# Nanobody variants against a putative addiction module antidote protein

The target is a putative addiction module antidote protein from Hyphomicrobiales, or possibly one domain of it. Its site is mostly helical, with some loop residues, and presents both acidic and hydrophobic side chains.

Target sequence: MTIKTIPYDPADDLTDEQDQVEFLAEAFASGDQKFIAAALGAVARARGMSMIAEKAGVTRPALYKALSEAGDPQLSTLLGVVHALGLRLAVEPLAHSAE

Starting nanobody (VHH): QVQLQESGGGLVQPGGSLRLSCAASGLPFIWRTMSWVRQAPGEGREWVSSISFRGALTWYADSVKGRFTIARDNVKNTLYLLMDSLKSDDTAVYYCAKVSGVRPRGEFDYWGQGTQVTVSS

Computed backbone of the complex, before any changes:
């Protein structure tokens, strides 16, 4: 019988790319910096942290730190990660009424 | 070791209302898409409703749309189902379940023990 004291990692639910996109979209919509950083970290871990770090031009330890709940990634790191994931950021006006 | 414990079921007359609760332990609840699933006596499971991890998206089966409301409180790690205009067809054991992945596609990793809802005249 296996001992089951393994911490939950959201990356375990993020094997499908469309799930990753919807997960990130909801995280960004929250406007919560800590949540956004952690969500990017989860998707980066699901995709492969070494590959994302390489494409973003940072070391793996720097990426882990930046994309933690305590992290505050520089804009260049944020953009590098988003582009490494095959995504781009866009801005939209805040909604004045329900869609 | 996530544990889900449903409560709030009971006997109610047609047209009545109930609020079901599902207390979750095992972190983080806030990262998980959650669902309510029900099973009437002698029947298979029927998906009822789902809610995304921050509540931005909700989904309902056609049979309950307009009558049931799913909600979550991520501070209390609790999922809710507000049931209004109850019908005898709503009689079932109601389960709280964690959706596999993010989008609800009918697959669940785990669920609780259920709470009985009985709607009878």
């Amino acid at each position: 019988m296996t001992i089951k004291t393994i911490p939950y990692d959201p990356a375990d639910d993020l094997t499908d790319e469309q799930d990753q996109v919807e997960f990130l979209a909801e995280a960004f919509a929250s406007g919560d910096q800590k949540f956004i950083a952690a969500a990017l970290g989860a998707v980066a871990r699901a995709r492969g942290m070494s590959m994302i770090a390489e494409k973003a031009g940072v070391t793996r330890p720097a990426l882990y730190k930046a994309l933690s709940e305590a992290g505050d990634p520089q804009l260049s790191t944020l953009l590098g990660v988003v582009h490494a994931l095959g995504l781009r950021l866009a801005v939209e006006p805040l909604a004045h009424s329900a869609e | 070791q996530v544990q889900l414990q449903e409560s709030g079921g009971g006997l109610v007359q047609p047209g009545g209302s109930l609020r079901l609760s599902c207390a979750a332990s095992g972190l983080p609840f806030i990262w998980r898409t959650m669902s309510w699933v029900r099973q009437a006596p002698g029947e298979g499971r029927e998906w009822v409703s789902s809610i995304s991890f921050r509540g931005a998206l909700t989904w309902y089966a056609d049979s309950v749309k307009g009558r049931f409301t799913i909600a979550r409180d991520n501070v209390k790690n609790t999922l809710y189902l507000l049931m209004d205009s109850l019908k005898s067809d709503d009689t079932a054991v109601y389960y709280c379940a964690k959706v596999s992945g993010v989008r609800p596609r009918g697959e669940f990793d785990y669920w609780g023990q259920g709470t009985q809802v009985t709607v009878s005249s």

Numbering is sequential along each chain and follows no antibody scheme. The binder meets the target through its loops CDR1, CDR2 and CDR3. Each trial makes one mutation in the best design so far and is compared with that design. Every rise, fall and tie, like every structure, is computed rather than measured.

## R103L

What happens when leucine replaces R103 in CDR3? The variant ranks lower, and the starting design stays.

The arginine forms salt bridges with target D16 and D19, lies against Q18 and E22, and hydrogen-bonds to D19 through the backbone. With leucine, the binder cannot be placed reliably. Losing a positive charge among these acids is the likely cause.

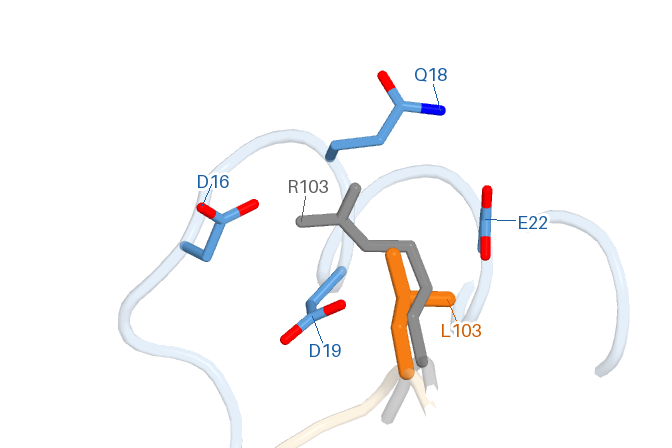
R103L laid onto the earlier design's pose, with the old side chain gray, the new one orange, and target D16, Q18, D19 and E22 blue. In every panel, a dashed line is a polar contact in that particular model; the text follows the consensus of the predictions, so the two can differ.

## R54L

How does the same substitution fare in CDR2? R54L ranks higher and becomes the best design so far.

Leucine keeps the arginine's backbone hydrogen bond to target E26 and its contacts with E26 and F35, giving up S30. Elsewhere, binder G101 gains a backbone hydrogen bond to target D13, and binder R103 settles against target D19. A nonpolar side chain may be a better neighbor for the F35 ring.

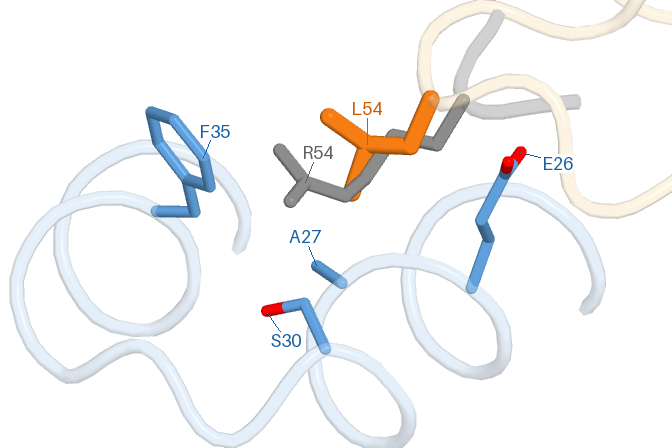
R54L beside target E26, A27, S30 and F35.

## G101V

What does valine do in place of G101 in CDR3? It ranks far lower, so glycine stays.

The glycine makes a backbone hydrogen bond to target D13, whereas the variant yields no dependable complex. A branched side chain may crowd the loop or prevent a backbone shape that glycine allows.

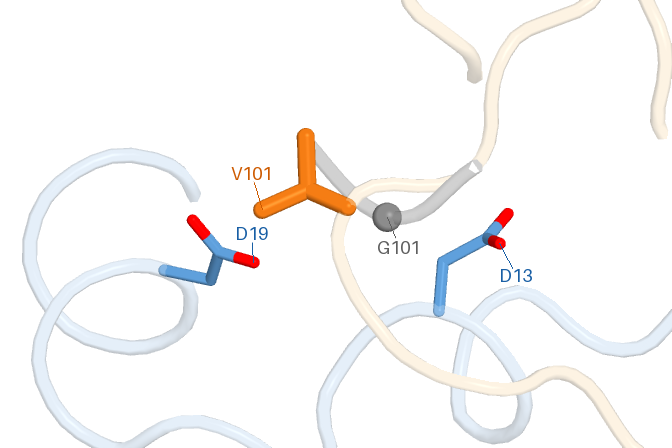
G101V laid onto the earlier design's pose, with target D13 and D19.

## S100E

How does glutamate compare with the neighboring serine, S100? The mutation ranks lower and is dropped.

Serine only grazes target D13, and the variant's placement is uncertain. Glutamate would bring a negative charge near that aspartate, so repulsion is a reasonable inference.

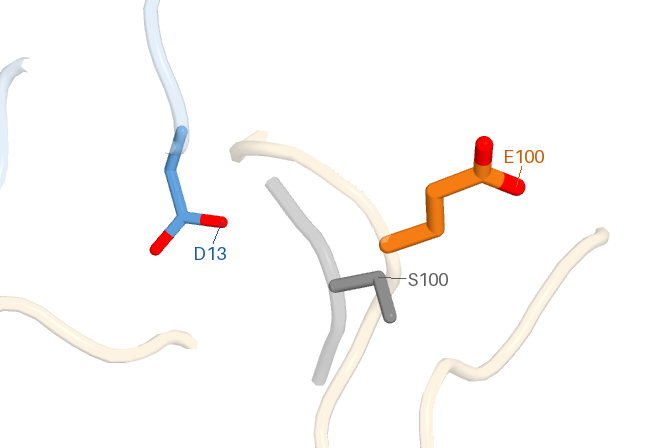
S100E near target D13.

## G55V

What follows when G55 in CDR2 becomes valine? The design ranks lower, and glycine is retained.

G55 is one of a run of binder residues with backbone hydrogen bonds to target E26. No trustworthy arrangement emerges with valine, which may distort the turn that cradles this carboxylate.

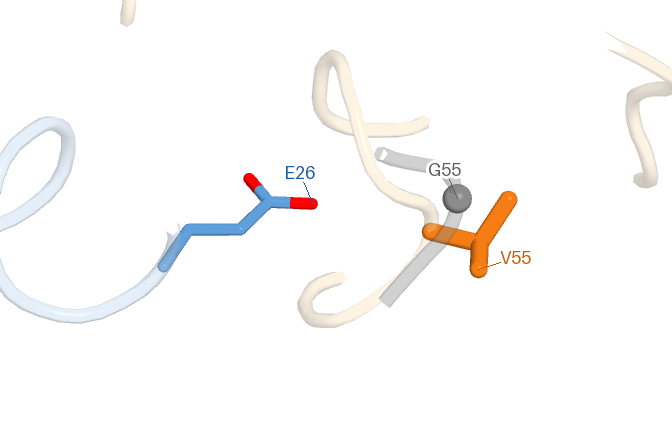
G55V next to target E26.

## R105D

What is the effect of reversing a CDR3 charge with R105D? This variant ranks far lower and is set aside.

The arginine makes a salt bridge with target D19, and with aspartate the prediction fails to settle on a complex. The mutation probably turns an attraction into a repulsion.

■ ■ ■ ■

- [WHAT YOU SHOULD DO]: Your answer should be only the number of lines, in the entries above, that include "near".

- [ANSWER BOX]: 2